The frailty was assessed using the Fried & # 39; s phenotype, the Rockwood Frailty Index, the Edmonton Frailty Scale and the modified Physical Performance Test. No conflicts of interest were reported and the research was funded by a Brazilian research grant. The risk of bias was rated using the PEDRO scale. The MMSE was the most commonly used cognitive test, and was the next most common test used with Test Forms A & B and Digital Span Tests. A total of 15 other different tests were used, including different language versions.

The review comprised a total of 665 participants with an average age between 68.7 and 80.3 years. Overall, more women were involved in the process.

Clinical significance and takeaway lessons

Messages to take away

Make sure that aerobic exercise is the major part of your multi-component training plan
Don't underestimate the benefits of the social interaction and routine that exercise offers
Processing speed does not seem to improve with exercise, but with squeezing, mental flexibility, and visuomotor skills.
Aim for at least 150 minutes of exercise per week, but ideally 180 minutes for the most rounded gains.

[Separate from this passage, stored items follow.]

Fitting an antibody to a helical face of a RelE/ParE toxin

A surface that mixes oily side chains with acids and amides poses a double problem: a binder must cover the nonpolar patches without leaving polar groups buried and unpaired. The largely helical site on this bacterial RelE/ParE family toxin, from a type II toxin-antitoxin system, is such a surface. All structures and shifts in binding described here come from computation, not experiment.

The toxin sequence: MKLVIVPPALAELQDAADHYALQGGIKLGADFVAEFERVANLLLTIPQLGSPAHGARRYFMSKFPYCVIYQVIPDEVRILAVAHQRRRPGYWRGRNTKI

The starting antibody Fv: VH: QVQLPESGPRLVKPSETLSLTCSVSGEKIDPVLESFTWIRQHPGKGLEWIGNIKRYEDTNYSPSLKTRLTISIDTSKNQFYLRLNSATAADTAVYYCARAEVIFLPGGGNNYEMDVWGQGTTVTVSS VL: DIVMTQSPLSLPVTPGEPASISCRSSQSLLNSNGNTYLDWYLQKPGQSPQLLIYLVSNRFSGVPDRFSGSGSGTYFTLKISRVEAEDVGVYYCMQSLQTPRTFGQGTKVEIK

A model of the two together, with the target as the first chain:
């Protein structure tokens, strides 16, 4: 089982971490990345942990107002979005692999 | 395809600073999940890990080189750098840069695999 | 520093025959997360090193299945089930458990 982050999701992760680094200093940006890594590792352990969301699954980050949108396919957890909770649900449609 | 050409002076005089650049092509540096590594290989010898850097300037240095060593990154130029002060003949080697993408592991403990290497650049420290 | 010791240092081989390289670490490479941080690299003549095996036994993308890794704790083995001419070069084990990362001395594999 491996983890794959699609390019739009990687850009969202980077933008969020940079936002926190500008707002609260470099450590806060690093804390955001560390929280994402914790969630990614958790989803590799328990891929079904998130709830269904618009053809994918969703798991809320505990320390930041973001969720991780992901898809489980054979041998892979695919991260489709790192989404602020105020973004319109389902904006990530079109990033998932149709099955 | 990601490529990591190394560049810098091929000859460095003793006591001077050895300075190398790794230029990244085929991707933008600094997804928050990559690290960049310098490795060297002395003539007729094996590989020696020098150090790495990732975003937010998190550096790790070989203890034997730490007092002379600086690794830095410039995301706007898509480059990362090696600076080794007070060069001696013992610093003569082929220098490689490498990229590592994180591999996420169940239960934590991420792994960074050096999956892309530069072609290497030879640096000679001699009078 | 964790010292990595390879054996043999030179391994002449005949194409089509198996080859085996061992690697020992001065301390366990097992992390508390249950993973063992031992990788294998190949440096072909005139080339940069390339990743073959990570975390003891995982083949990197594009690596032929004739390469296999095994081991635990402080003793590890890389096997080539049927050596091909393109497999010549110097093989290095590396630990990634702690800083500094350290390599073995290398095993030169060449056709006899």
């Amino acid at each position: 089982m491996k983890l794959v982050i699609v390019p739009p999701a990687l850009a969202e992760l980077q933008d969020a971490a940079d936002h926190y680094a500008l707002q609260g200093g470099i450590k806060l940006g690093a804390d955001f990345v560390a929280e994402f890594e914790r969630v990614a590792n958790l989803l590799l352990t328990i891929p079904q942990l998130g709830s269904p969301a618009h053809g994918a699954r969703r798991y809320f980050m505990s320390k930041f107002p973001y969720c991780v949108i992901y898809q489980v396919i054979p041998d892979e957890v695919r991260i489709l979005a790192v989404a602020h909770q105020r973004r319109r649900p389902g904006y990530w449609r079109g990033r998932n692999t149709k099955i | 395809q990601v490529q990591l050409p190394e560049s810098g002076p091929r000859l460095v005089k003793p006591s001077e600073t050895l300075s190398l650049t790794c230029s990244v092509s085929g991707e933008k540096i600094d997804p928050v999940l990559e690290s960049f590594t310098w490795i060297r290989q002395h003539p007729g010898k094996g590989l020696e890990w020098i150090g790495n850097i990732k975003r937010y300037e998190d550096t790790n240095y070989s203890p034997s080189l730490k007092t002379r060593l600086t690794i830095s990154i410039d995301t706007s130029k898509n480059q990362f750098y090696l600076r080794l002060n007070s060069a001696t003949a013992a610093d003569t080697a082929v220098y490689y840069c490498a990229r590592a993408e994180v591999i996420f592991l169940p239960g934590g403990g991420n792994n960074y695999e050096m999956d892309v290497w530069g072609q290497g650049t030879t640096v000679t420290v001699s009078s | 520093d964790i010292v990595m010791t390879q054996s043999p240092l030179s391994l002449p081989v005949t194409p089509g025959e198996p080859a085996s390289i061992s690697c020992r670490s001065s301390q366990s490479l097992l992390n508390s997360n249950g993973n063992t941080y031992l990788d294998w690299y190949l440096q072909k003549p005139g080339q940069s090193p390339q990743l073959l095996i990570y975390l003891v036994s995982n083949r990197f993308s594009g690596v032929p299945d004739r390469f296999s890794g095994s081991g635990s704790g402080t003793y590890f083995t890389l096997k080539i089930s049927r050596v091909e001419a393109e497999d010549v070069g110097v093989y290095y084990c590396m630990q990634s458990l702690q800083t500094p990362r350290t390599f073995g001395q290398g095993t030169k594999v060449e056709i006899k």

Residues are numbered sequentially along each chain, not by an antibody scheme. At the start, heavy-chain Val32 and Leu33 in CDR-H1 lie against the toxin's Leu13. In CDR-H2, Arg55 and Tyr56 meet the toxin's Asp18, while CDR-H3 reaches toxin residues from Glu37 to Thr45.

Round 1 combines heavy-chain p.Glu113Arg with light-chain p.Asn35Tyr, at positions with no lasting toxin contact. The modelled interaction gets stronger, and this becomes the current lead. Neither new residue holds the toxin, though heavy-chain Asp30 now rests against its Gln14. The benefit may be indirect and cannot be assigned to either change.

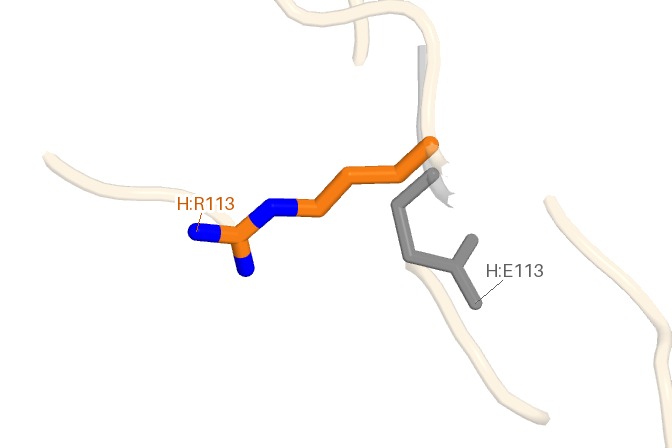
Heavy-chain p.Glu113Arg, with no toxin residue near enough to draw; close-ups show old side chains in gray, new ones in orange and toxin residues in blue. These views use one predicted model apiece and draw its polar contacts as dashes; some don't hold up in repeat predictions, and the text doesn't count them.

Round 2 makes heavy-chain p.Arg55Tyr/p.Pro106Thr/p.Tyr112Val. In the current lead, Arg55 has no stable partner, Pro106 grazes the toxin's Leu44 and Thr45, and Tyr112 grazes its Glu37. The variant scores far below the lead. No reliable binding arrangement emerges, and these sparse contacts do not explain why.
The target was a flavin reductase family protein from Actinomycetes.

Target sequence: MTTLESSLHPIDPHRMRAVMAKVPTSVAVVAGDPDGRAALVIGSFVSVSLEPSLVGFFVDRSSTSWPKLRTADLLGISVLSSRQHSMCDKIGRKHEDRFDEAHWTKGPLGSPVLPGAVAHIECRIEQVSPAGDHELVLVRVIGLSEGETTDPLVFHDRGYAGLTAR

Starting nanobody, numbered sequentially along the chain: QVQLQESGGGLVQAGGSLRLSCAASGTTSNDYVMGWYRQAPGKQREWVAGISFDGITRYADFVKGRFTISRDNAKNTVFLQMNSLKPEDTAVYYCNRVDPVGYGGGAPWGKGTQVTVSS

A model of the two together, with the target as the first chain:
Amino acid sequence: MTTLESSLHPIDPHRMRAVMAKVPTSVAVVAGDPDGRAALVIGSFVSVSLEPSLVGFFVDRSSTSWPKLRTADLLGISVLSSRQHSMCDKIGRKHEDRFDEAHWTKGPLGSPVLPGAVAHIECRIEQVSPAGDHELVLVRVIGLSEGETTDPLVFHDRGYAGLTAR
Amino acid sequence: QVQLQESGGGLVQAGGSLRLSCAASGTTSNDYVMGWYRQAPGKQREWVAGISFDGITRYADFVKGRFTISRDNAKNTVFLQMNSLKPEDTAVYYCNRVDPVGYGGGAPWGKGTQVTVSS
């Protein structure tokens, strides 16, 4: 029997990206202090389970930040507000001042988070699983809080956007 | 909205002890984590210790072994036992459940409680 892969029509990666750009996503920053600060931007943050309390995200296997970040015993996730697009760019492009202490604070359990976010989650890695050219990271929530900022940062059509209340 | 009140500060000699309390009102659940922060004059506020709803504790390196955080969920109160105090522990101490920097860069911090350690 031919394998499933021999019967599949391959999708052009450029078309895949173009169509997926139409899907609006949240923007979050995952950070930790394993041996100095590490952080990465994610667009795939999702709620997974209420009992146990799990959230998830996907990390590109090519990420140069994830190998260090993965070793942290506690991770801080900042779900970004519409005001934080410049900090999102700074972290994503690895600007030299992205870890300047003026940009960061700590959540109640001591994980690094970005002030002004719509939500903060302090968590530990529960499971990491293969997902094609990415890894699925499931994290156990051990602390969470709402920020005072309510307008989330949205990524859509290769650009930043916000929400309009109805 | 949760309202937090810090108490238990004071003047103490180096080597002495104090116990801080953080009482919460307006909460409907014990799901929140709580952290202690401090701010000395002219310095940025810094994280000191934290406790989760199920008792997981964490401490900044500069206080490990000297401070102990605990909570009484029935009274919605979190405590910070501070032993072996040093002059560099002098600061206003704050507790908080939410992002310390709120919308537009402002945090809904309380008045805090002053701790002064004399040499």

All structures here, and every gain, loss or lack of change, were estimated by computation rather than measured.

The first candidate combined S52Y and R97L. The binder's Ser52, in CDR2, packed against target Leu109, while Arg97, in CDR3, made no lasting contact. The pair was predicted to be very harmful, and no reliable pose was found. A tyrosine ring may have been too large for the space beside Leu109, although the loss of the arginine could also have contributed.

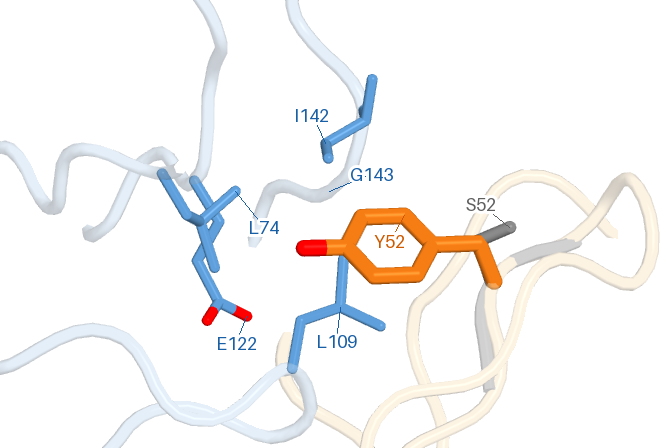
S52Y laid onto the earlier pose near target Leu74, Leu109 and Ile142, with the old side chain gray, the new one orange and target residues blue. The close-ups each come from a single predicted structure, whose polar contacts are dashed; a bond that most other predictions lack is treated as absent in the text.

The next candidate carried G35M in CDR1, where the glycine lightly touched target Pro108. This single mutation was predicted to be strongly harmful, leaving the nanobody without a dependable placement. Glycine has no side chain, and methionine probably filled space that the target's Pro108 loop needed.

In summary, it can be said that movement training in people with frailty offers improvements in global cognitive function, the sequencing of mental flexibility and visuomotor skills. Processing speed is unlikely to be of any use, and it is difficult to make definitive conclusions about which type of exercise provides the greatest benefits for cognitive protective skills.

Looking at the breakdown of the various types of exercise used in the articles in the systematic review, the greatest cognitive gains are likely to be related to aerobic components. This also follows a logical biological answer in that aerobic exercise (more than other forms of exercise) improves cerebral blood flow and facilitates neurogenesis, resulting in improved cognitive function. This is clearly a reductionist explanation, but it follows at least some logic.

Within the articles included, there were large differences in the total amount (in minutes) of exercise per week. All training plans included improved cognitive abilities to some degree, but aim for a minimum of 150 minutes per week and ideally 180+ for the roundest cognitive gains.

Social interaction is not a central part of the research protocols, but offers important advantages to older adults with frailty. The sense of routine, social interaction, and commitment to a goal alone bring substantial gains, even though action would not have contributed directly to cognitive gains.